I have a tensor which has some diagonal matrices inside it.

tensor([[[-0.2920,  0.0000],
         [ 0.0000, -0.8663]],

        [[-0.2920,  0.0000],
         [ 0.0000, -0.7568]],

        [[-0.3373,  0.0000],
         [ 0.0000, -0.5953]],

        [[-0.0068,  0.0000],
         [ 0.0000, -0.8065]],

        [[-0.1260,  0.0000],
         [ 0.0000, -0.7147]]], grad_fn=<MulBackward0>)

I want to do an operation on this to change this tensor to the following such that I do not lose the gradients because I need to call backward later.

tensor([[-0.2920, -0.8663],

        [-0.2920, -0.7568],

        [-0.3373, -0.5953],

        [-0.0068, -0.8065],

        [-0.1260, -0.7147]])

I saw diagonal_embed but it didnt help much.
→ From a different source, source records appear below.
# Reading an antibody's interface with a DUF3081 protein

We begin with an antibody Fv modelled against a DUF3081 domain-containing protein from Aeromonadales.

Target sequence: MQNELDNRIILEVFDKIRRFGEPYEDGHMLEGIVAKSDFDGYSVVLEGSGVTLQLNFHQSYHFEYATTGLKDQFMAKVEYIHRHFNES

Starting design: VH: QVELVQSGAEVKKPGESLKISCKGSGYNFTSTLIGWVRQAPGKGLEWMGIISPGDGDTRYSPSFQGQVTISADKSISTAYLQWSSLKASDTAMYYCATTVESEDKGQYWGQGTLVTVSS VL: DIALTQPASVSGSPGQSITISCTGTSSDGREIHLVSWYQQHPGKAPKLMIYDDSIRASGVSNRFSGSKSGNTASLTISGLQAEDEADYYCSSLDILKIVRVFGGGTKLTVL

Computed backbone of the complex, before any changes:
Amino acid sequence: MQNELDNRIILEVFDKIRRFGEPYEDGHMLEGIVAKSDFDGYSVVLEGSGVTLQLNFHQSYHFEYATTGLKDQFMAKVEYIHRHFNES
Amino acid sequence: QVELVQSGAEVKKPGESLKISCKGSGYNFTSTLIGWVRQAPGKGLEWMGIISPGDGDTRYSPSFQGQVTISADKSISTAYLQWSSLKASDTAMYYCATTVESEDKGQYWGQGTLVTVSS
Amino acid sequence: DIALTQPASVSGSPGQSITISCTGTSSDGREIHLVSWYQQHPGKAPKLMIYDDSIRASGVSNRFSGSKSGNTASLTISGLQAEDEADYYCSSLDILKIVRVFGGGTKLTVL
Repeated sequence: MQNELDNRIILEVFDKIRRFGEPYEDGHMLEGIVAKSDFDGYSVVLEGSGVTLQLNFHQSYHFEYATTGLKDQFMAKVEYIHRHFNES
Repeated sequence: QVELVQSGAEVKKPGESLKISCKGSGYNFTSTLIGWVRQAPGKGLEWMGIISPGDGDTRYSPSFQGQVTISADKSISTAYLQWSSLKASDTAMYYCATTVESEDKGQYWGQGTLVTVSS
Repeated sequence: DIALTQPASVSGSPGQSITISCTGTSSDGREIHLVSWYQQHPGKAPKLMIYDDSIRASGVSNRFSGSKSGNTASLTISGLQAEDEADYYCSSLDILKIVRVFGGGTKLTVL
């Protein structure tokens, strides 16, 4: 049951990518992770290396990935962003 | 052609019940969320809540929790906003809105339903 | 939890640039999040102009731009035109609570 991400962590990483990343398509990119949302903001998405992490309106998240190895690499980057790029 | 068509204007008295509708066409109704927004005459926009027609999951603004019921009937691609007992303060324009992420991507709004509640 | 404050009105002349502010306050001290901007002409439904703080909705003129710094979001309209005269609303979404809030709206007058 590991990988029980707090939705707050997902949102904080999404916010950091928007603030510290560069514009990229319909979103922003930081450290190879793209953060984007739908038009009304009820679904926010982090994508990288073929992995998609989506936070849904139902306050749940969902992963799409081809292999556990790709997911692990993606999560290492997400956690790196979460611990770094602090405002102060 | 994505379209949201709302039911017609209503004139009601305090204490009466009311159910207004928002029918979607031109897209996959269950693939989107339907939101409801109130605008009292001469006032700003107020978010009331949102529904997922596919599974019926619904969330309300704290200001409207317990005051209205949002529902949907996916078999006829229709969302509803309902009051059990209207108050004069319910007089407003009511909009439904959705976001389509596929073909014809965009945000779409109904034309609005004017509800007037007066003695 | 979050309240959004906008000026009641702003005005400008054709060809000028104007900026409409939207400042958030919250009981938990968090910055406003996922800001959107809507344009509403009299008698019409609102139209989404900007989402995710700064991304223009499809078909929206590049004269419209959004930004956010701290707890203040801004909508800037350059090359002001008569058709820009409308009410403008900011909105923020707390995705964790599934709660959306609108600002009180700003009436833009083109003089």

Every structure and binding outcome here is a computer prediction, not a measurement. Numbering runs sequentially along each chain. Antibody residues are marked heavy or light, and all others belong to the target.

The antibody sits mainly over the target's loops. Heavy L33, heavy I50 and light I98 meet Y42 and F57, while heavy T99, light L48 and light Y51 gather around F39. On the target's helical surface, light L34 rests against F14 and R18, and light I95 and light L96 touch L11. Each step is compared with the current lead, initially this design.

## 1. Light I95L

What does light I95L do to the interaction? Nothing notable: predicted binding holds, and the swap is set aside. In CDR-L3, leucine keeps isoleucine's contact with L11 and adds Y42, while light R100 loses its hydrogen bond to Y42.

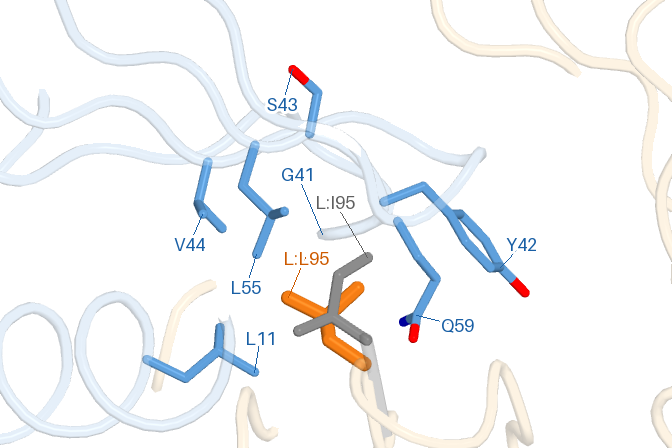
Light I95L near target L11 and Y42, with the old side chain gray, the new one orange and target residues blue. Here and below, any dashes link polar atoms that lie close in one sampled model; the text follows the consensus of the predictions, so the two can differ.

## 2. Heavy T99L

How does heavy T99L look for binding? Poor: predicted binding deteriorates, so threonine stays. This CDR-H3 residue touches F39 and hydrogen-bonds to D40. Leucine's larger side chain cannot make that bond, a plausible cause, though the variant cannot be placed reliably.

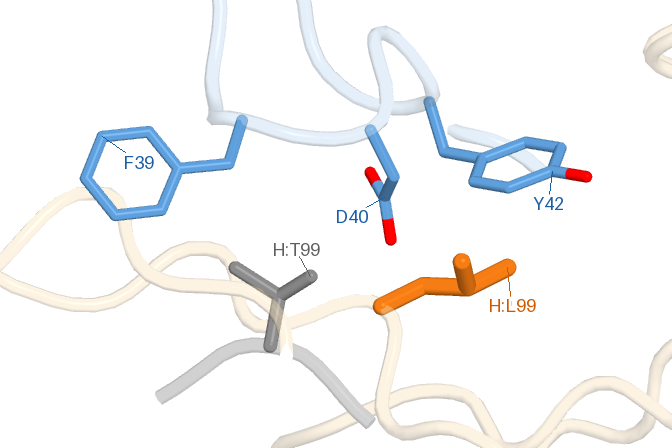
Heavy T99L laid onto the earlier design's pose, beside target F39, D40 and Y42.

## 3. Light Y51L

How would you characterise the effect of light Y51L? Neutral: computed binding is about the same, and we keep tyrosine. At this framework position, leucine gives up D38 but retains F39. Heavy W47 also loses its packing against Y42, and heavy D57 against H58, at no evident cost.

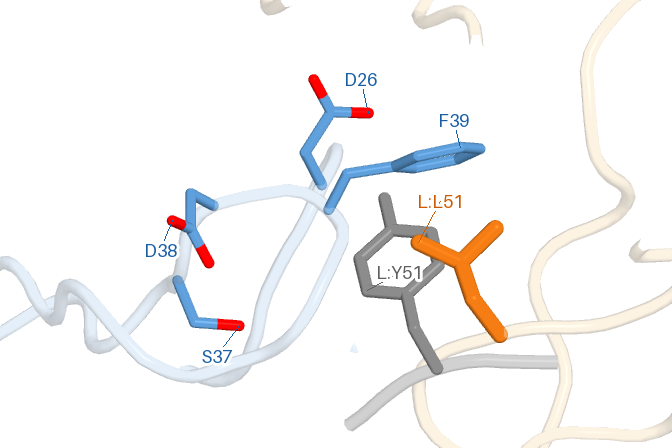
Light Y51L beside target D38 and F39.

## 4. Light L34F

How do I do this?

Hi @Ananyapam_De,

You should be able to do something like,

diagonal_tensors = torch.randn(10, 2).diag_embed() #creates batch of diagonal matrices
diagonal_only = torch.diagonal(diagonal_tensors, 0, -2, -1) #get 0 = diagonal and -2,-1 is over the last two dimensions. 
#returns 
"""
tensor([[ 1.4204,  0.3541],
        [-0.0236, -0.3348],
        [ 0.0364,  0.7933],
        [ 0.4506,  1.5018],
        [-1.2026, -0.0438],
        [ 1.8065,  1.8191],
        [-1.2577,  0.7627],
        [ 0.6864, -0.3432],
        [-0.0303,  0.0384],
        [ 0.0991,  0.4471]])
"""

if you want it the same shape as your example (with the spacing between the rows), you’ll have to unsqueeze the results, i.e.,

 torch.diagonal(diagonal_tensors, 0, -2, -1).unsqueeze(-2)
"""
#returns 
tensor([[[ 1.4204,  0.3541]],

        [[-0.0236, -0.3348]],

        [[ 0.0364,  0.7933]],

        [[ 0.4506,  1.5018]],

        [[-1.2026, -0.0438]],

        [[ 1.8065,  1.8191]],

        [[-1.2577,  0.7627]],

        [[ 0.6864, -0.3432]],

        [[-0.0303,  0.0384]],

        [[ 0.0991,  0.4471]]])
"""

But you can just check the shapes via x.shape if you need to.